--- SOURCE MATERIAL ---

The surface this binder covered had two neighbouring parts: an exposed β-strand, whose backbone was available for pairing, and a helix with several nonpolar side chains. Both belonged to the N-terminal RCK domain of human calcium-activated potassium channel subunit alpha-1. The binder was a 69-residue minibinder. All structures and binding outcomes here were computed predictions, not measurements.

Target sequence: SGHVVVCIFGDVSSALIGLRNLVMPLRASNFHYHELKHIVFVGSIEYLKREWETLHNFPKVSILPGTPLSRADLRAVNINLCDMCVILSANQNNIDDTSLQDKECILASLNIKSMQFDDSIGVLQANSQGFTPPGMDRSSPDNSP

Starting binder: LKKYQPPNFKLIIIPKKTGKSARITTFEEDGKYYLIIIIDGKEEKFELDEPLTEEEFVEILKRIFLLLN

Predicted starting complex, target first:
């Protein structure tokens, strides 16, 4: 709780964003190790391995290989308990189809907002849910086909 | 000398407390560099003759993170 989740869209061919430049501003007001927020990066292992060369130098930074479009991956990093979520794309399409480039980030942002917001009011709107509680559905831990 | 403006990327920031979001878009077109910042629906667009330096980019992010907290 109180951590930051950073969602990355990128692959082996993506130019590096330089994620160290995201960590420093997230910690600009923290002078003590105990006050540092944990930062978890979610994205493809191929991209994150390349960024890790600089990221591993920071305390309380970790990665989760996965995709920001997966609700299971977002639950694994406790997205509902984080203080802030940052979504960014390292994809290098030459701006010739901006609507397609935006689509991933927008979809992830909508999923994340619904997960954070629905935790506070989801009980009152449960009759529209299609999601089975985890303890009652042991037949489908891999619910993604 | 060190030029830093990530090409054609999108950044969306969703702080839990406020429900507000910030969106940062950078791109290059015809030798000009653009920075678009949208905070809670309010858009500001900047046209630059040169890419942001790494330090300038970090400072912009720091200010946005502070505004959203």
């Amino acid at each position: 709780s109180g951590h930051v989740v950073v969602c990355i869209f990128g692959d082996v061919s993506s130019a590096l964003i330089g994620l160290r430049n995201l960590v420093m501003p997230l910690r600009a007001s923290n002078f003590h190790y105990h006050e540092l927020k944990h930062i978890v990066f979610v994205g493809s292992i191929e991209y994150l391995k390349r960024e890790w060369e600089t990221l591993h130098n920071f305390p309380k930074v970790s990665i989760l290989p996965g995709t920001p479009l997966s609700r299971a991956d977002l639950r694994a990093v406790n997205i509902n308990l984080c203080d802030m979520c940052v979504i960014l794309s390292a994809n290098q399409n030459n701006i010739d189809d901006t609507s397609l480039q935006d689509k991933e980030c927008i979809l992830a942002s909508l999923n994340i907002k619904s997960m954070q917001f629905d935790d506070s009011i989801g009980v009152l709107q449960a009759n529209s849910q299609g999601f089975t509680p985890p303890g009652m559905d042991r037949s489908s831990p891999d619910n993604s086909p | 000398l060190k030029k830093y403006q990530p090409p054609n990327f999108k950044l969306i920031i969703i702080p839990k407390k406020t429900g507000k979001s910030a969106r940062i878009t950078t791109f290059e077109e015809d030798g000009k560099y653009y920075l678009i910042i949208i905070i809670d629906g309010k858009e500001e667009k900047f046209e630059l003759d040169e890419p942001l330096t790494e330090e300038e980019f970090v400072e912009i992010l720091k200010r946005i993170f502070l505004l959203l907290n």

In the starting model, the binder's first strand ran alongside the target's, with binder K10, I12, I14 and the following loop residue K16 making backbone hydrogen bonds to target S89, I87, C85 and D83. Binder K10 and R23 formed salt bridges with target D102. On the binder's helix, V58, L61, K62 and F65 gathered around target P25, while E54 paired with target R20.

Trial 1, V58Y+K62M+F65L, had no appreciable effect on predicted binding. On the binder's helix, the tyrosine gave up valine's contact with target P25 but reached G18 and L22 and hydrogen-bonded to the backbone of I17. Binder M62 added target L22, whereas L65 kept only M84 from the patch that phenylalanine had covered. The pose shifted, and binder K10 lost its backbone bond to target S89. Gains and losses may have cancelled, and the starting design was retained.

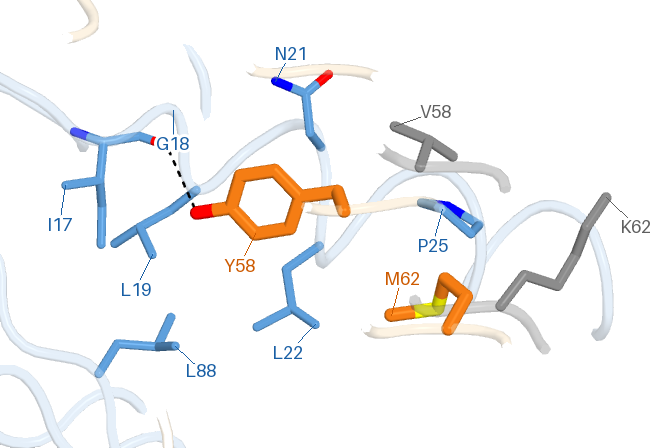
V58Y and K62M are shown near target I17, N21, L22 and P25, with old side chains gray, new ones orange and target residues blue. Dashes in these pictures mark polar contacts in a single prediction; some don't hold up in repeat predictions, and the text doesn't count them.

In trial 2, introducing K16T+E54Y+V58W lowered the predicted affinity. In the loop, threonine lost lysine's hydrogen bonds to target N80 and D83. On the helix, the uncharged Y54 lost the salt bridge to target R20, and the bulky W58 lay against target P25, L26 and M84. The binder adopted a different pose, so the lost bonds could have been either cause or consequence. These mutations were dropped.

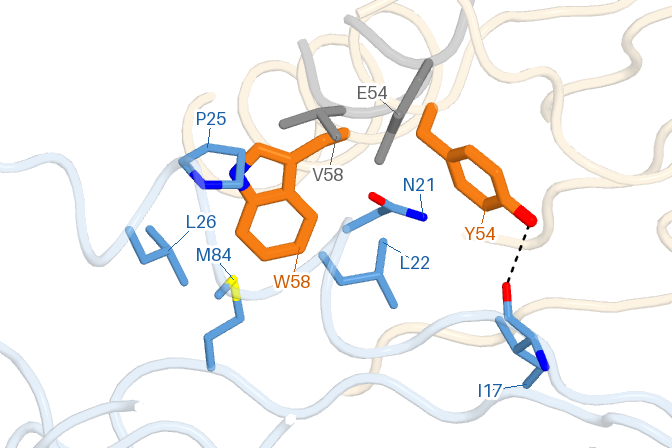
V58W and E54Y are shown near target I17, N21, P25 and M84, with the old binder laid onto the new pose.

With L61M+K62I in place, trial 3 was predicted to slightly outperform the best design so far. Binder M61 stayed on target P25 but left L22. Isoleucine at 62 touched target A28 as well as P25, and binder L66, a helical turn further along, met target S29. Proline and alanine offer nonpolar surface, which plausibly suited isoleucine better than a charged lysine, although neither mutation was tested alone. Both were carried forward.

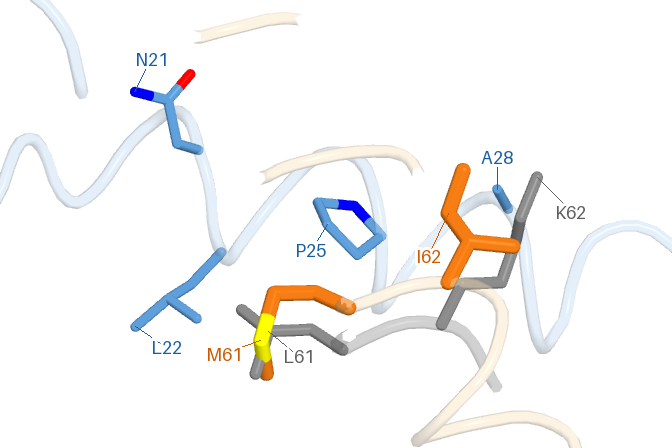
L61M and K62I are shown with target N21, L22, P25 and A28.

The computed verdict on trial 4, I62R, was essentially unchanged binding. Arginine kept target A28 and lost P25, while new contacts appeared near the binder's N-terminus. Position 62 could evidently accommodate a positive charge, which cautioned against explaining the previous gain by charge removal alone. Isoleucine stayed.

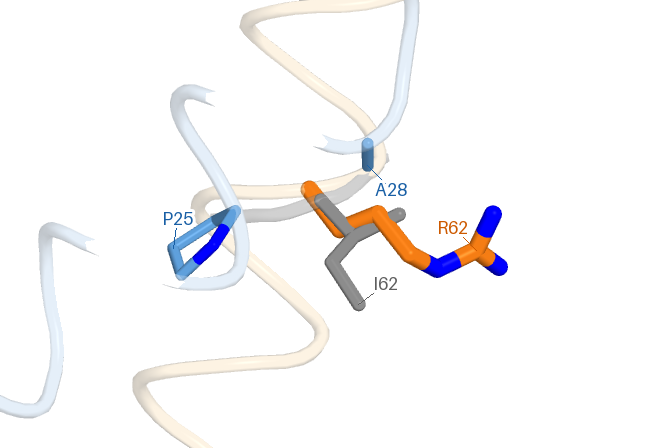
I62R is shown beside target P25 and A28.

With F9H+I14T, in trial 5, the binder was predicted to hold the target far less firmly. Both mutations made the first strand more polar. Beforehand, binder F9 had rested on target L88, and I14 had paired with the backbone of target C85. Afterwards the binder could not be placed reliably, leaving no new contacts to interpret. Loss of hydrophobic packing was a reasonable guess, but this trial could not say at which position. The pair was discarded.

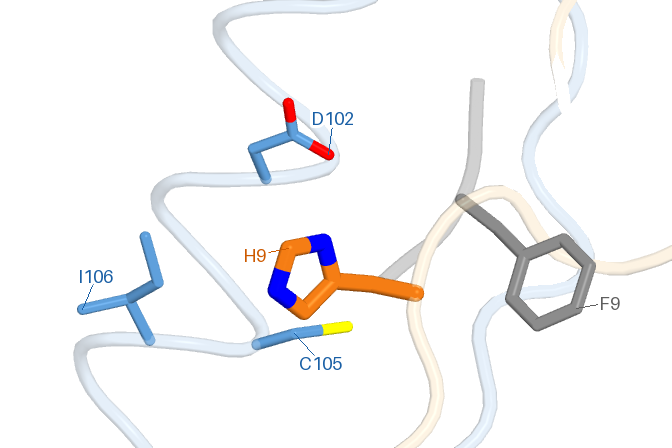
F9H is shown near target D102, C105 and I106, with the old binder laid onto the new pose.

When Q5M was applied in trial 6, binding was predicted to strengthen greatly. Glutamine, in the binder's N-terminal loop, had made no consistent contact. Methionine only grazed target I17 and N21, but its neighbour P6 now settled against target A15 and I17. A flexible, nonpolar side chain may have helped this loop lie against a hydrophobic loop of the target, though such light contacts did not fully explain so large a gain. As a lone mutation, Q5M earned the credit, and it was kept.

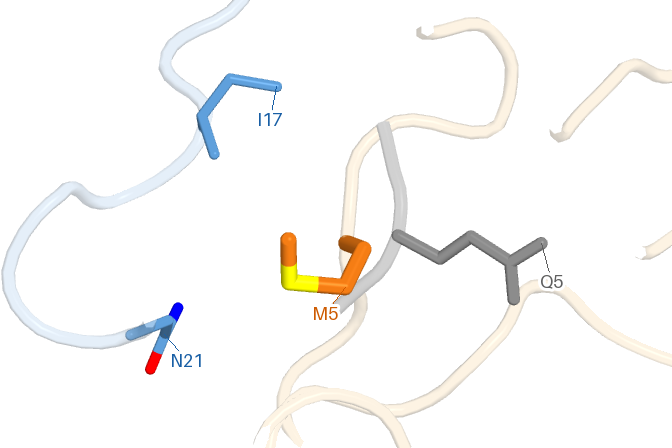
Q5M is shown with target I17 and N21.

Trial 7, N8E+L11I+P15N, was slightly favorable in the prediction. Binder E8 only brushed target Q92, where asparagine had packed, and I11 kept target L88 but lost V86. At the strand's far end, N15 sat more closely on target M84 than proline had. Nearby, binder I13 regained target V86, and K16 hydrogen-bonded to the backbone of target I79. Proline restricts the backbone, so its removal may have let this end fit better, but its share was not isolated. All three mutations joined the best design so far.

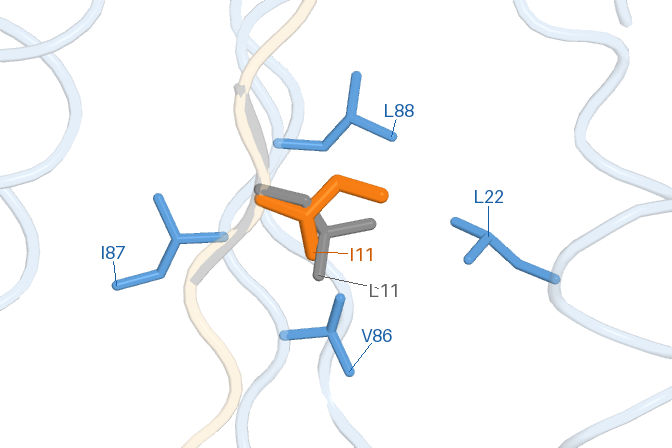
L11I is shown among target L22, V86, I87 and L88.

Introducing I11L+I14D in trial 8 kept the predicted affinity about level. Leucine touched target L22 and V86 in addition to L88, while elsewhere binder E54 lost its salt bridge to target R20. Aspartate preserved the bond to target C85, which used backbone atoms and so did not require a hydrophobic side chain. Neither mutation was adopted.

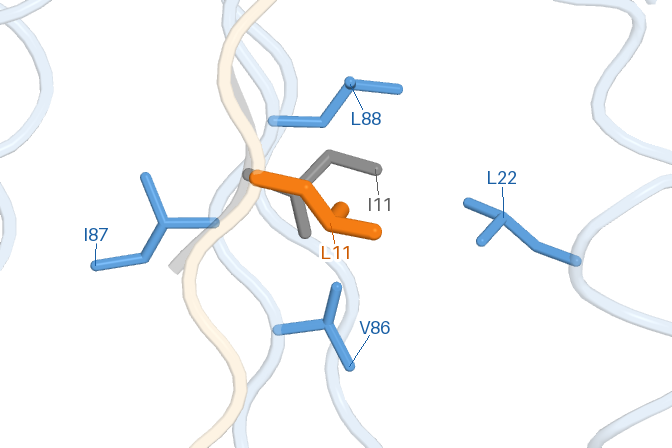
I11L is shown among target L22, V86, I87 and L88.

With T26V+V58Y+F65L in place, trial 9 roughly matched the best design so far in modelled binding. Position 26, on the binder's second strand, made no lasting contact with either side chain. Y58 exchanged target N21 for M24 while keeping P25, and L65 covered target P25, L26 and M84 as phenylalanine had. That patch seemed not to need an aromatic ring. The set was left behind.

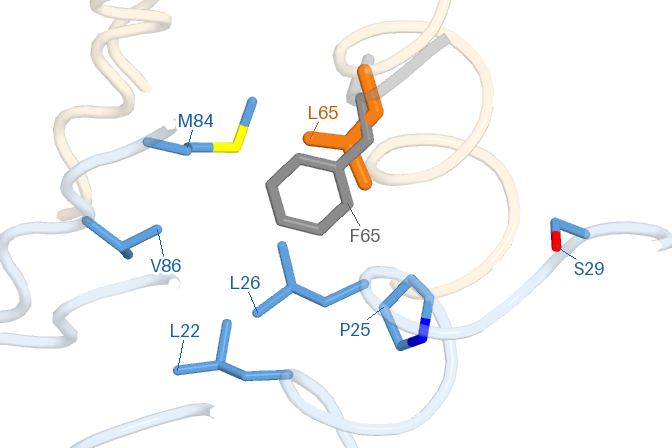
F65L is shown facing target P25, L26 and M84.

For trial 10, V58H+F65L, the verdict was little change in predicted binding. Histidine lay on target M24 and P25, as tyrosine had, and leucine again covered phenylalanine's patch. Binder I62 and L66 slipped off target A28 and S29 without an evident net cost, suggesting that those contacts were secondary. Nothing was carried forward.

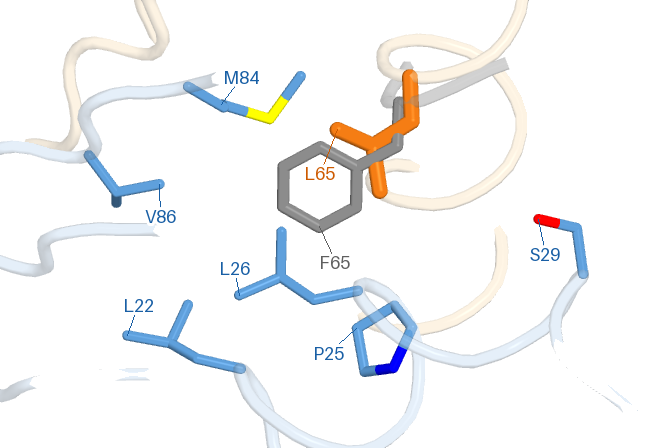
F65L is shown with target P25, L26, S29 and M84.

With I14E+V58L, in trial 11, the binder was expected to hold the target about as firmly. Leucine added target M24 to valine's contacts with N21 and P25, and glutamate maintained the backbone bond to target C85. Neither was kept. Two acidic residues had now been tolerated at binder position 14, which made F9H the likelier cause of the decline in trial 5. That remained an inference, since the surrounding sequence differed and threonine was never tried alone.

---

# [WHAT IS NEEDED]
Give again, exactly as written above, each line from the one that has "When Q5M was" to the one that has "Q5M is shown with target I17 and N21.", both included; omit the pictures.

# [COMPLETED TASK]
When Q5M was applied in trial 6, binding was predicted to strengthen greatly. Glutamine, in the binder's N-terminal loop, had made no consistent contact. Methionine only grazed target I17 and N21, but its neighbour P6 now settled against target A15 and I17. A flexible, nonpolar side chain may have helped this loop lie against a hydrophobic loop of the target, though such light contacts did not fully explain so large a gain. As a lone mutation, Q5M earned the credit, and it was kept.

Q5M is shown with target I17 and N21.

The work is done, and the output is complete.